Could you return every line of the records below that contains the word "binding"?
::: Records for this exercise :::
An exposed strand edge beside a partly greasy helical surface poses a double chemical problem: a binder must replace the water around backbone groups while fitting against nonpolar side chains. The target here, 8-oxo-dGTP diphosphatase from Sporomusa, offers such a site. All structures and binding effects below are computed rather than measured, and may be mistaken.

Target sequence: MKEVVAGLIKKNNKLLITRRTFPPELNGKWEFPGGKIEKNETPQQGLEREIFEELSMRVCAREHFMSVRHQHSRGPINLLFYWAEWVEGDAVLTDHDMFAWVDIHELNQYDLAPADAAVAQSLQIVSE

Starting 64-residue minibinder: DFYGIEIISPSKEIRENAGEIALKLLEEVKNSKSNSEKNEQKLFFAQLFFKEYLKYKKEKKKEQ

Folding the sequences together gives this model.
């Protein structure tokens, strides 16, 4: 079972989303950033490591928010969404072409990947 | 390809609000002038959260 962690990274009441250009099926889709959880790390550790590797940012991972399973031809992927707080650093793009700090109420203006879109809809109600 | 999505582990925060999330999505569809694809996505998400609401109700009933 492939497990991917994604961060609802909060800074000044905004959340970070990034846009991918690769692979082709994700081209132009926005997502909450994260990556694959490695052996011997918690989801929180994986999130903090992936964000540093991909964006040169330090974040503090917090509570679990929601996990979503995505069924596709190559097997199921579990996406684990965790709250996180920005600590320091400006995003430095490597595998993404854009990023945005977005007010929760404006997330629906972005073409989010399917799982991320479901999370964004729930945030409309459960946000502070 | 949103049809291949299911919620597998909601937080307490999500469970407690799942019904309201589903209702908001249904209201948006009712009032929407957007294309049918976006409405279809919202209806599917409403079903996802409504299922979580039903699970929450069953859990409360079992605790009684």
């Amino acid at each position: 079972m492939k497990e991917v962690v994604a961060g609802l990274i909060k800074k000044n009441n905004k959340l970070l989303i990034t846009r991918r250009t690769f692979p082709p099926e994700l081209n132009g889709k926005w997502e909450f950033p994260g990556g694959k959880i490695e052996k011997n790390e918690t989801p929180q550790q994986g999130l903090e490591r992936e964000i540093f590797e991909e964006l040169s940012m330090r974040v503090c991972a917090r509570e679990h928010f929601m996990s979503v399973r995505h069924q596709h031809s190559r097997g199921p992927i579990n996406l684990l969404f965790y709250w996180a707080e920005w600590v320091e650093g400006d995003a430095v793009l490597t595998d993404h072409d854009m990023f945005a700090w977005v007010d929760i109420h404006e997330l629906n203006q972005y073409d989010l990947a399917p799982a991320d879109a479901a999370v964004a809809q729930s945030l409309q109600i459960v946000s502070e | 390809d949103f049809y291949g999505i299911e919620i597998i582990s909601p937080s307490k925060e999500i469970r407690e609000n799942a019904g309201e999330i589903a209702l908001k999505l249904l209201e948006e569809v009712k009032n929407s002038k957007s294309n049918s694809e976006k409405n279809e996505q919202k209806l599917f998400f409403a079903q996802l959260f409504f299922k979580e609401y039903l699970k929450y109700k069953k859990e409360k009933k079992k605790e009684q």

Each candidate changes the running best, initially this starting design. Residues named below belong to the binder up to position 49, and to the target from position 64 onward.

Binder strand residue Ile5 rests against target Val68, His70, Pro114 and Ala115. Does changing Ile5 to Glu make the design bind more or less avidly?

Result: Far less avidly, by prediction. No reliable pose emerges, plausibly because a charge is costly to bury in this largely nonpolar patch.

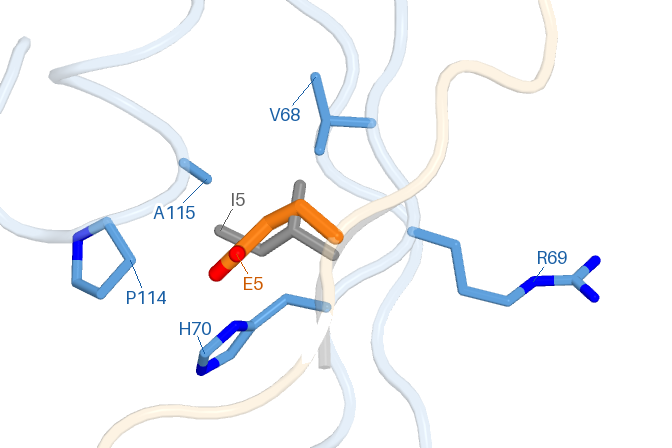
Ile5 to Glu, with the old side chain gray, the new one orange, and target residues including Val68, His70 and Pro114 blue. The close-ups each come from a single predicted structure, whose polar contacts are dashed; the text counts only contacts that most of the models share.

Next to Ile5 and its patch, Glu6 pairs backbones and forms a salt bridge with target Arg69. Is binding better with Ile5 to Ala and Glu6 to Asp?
:::
**Output of the task:**
An exposed strand edge beside a partly greasy helical surface poses a double chemical problem: a binder must replace the water around backbone groups while fitting against nonpolar side chains. The target here, 8-oxo-dGTP diphosphatase from Sporomusa, offers such a site. All structures and binding effects below are computed rather than measured, and may be mistaken.
Next to Ile5 and its patch, Glu6 pairs backbones and forms a salt bridge with target Arg69. Is binding better with Ile5 to Ala and Glu6 to Asp?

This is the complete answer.